4.5. Coupling of Pegylated Quantum Dots with Complete Antigen AFB1-BSA
The cross-linking principle of polyethylene glycol-modified quantum dots and AFB1-BSA is based on the fact that after heat treatment of BSA, a part of the internal hydrophobic structure will be exposed, which can be adsorbed with PEG on the surface of quantum dots. The cross-linking steps are as follows: 22.2 µL of 100 mM PBS was added to 200 µL of 1 µM PEG-modified quantum dot solution to prepare a 10 mM PBS quantum dot solution (pH 7.4).
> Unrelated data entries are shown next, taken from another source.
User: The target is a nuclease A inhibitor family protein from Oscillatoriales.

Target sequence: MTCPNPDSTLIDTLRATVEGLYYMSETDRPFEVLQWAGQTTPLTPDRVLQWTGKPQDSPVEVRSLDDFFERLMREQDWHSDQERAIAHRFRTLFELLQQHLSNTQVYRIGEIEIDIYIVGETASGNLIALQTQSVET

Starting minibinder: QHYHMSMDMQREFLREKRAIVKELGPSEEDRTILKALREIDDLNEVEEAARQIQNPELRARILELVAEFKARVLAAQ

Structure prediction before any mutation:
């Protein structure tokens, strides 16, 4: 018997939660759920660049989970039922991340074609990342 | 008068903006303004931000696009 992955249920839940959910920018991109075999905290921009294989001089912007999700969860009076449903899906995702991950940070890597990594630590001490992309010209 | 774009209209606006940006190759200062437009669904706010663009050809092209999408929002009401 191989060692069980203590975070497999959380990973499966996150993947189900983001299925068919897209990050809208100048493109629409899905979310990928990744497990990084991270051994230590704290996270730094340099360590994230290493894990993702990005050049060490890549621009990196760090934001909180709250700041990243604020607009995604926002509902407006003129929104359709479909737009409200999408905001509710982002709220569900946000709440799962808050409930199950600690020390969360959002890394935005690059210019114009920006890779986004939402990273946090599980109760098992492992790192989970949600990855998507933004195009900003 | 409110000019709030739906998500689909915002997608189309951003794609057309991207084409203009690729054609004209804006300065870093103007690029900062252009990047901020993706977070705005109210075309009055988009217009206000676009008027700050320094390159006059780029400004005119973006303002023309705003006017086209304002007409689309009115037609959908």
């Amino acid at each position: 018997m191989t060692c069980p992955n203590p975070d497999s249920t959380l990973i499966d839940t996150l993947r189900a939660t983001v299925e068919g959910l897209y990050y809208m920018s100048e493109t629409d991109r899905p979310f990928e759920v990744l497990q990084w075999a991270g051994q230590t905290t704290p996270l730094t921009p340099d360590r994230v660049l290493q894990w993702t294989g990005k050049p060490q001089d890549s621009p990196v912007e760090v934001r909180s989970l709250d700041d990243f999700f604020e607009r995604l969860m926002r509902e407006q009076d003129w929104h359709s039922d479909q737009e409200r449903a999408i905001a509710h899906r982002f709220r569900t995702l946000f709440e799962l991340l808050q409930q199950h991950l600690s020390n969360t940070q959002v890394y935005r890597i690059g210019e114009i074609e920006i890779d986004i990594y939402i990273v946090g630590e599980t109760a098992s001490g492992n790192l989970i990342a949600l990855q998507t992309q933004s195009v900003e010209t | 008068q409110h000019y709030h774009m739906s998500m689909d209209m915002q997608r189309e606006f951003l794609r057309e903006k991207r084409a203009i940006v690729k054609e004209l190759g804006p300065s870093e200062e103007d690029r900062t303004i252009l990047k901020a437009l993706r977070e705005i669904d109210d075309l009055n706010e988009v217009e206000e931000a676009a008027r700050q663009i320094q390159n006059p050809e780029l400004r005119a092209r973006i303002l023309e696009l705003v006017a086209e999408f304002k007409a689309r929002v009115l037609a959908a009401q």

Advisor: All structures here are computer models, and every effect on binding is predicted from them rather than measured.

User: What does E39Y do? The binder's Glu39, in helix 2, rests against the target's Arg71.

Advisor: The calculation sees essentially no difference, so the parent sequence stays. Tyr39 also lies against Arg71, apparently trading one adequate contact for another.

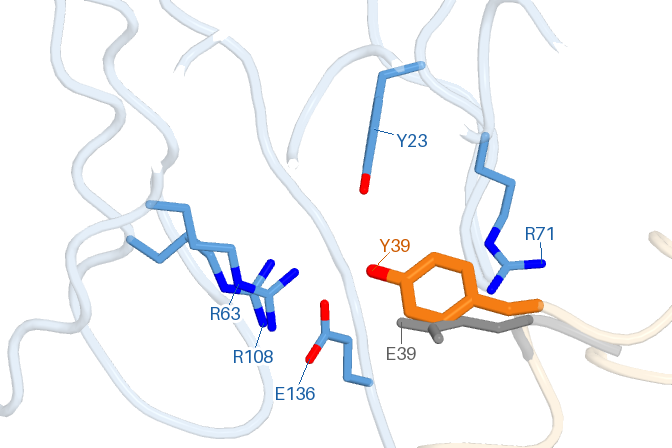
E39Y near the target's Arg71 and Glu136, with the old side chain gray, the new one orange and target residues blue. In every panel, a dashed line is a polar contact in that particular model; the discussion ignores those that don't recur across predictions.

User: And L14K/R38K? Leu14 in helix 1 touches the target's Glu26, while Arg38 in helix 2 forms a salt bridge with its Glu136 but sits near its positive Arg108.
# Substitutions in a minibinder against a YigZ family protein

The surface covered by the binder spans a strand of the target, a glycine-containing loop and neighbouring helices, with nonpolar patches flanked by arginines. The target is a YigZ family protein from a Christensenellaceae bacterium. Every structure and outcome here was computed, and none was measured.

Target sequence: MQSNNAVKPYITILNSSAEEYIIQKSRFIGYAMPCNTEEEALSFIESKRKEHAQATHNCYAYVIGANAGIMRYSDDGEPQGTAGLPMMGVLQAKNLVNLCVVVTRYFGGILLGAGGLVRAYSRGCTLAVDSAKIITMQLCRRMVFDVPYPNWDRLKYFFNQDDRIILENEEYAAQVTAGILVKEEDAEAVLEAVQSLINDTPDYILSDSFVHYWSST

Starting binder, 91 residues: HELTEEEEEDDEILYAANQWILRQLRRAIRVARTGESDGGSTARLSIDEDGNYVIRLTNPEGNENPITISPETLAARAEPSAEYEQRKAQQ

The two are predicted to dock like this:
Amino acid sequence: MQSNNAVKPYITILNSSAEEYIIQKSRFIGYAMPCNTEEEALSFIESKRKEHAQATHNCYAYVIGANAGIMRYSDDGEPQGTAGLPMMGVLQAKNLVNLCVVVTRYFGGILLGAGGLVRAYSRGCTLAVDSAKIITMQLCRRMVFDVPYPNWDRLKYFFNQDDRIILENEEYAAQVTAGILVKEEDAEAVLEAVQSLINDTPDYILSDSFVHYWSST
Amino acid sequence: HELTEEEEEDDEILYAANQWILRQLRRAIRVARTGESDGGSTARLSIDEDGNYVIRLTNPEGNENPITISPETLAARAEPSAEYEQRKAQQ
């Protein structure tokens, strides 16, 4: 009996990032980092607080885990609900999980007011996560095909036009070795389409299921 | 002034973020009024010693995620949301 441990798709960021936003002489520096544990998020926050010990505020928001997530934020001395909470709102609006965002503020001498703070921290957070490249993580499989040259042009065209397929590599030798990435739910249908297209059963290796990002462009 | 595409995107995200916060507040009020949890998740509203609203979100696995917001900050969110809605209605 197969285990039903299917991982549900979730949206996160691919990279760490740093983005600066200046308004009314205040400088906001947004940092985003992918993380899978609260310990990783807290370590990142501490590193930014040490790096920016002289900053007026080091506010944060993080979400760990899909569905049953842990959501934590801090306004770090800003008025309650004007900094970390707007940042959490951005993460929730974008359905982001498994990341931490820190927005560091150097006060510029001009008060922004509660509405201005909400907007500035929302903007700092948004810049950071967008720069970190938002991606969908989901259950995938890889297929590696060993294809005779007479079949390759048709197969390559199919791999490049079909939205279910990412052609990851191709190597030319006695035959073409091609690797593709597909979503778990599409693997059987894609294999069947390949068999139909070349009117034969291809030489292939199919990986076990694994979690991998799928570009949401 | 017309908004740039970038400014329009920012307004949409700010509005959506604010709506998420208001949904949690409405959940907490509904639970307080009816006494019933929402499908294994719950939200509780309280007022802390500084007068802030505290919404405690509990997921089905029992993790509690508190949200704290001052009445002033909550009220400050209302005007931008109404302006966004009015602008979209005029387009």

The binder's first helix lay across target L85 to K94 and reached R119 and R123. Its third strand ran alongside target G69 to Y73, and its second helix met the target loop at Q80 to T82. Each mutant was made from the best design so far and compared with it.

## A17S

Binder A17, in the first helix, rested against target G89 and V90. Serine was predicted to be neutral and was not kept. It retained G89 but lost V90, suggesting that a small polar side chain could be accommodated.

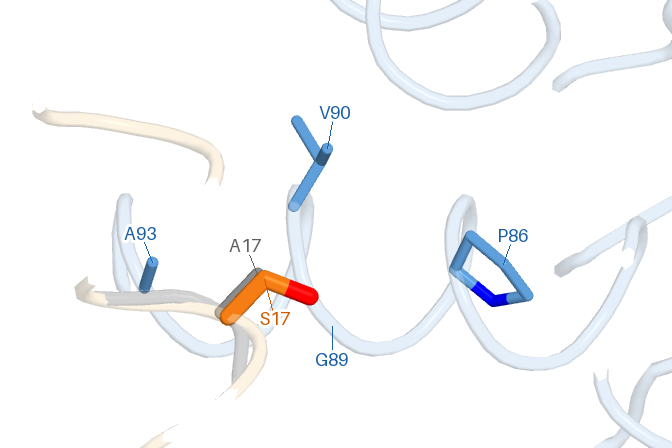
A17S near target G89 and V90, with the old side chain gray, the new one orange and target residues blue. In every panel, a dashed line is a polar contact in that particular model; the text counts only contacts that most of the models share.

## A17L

Subsequently, 67 µg of AFB1-BSA was added and mixed, followed by a boiling water bath for 10 min, centrifugation at 25,000 rpm for 15 min, the supernatant was discarded, and the quantum dots were resuspended.
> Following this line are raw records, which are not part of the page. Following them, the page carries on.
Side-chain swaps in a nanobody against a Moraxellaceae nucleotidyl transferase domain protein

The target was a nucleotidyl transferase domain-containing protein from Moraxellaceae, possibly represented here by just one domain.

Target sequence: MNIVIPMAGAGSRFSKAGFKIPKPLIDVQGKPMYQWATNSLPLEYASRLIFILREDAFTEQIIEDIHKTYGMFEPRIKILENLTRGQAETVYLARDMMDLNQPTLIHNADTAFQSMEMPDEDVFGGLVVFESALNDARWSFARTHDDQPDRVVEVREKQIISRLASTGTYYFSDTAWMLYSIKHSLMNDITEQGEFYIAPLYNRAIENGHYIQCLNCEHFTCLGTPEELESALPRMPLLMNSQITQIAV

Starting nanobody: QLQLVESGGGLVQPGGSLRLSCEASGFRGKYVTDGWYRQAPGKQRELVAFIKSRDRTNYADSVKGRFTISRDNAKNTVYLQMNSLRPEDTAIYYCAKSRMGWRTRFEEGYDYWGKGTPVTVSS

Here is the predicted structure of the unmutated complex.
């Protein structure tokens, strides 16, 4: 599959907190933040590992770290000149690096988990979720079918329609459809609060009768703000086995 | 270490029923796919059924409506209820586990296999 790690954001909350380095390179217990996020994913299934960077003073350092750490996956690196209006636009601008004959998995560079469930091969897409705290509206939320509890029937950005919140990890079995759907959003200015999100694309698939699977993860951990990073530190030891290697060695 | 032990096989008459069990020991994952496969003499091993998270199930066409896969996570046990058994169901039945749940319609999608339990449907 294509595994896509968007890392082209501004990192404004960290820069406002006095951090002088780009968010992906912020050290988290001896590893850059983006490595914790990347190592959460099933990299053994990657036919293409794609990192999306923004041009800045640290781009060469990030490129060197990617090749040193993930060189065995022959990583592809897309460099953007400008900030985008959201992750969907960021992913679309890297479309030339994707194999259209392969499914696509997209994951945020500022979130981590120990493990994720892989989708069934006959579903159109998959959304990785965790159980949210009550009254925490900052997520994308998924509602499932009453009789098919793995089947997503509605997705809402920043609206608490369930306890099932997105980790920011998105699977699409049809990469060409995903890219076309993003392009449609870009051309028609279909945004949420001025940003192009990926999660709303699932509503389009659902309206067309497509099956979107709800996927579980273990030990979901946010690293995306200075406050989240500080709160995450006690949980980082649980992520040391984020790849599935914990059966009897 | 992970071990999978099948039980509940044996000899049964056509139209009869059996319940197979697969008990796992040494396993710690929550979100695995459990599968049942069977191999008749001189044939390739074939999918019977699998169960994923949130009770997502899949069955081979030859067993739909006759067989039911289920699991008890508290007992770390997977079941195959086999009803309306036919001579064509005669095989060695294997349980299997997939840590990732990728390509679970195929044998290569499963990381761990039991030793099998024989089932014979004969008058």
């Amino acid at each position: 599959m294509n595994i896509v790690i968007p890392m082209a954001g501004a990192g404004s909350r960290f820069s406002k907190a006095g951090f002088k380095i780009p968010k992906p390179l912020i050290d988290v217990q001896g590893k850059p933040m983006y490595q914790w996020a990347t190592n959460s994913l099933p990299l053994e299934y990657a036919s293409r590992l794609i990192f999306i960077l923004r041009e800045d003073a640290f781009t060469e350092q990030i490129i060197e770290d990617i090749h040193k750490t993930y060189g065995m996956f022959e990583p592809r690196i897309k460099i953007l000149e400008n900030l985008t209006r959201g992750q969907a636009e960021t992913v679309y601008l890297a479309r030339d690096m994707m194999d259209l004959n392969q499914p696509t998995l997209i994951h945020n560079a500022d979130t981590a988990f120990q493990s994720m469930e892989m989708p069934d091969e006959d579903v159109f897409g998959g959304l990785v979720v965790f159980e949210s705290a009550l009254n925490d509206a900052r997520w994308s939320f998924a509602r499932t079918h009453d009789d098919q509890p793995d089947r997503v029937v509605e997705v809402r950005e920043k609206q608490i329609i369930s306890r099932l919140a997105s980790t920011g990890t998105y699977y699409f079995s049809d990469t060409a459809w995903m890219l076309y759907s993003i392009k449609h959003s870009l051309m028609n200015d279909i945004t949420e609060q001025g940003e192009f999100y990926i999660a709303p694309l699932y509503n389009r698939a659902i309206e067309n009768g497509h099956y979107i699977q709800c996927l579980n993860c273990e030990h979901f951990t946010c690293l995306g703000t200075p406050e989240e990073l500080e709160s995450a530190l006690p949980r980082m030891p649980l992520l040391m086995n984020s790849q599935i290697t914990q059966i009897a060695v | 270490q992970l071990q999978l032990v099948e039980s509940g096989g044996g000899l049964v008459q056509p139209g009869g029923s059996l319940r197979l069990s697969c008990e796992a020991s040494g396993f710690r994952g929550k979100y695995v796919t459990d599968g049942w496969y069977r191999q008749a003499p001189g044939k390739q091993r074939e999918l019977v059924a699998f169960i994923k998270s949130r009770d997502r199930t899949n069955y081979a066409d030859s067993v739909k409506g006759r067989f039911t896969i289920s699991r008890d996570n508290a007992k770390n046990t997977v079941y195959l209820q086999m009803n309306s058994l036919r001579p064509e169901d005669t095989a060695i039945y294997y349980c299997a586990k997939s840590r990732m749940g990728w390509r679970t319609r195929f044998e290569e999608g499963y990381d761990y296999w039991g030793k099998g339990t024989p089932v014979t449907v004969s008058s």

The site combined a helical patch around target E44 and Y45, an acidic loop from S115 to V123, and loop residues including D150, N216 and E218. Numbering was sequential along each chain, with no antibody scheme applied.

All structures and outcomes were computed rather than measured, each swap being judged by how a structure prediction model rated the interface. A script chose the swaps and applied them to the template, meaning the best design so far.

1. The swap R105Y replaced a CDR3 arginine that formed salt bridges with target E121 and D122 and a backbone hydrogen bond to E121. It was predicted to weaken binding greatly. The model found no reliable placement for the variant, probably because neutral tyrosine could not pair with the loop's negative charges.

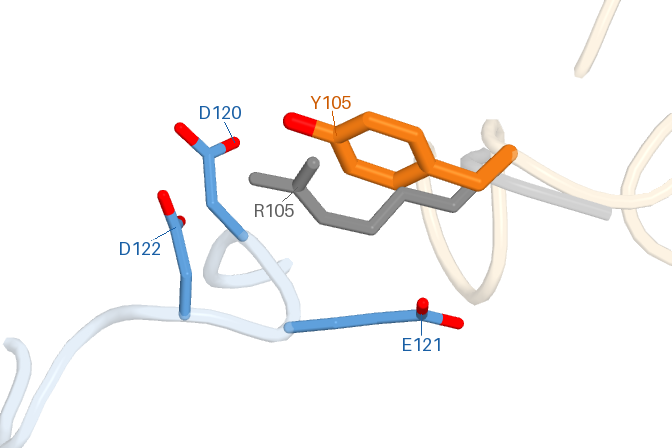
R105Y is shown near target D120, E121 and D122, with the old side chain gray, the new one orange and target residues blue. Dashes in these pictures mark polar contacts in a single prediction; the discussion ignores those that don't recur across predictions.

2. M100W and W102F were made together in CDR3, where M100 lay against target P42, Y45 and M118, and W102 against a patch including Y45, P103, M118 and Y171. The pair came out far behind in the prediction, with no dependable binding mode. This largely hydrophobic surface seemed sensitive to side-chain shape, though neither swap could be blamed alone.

4.6. Sample Automatic Processing
Representative samples were thoroughly ground and homogenized according to the Codex General Guidelines on Sampling from the FAO and WHO with minor modifications [
38].Cereal samples are treated as follows: 3 points are randomly selected for sampling, and the sampling amount of each point is 0.5 kg as the laboratory sample size. All laboratory samples were pulverized with a particle size of 0.5 mm. After fully mixing, 5 g of the sample was weighed for processing. Oil samples are treated as follows: after the peanut oil sample is fully mixed, 5 g of the sample is weighed for processing. Sequentially, 5 g [
37] sample and 20 mL extraction solution were vortexed at 2500 rpm for 20 min in a centrifuge tube (50-mL). Finally, the centrifuge tube was centrifuged at 7000 rpm for 5 min, with the supernatants for further analysis. Proper mixing frequency, mixing amplitude, and sufficient reaction time can ensure sufficient reaction, washing, and elution of the sample. In order to prevent the solvent from splashing out during the mixing process, the mixing range was set to 80%, and other reaction conditions were shown in
Table 5. After the pretreatment, the eluates in 5 wells were collected for detection by atomic absorption spectrometer or LC-MS/MS [
37].
4.7. Atomic Absorption Detection
The determination of cadmium (Cd
2+) was done by using the graphite furnace atomic absorption spectrometer (CPG2S, China). A Cd hollow cathode lamp operating at the 228.8 nm analytical line (4 mA current and a 0.8 nm spectral bandpass) was used for absorbance measurement, and the deuterium lamp was used to correct the background. Other experimental conditions and heating procedures are shown in
Table 6.
4.8. Method Verification
The linear range, limit of detection (LOD), limit of quantification (LOQ), recovery, intra-day relative standard deviation, and inter-day relative standard deviation were determined for the method, and real samples were analyzed together by LC-MS/MS. Where the limit of detection (3 σ/s) and the limit of quantification (10 σ/s) are calculated from the calibration, “σ” is the standard deviation of the 11 blank measurements, and “s” is the slope of the calibration curve.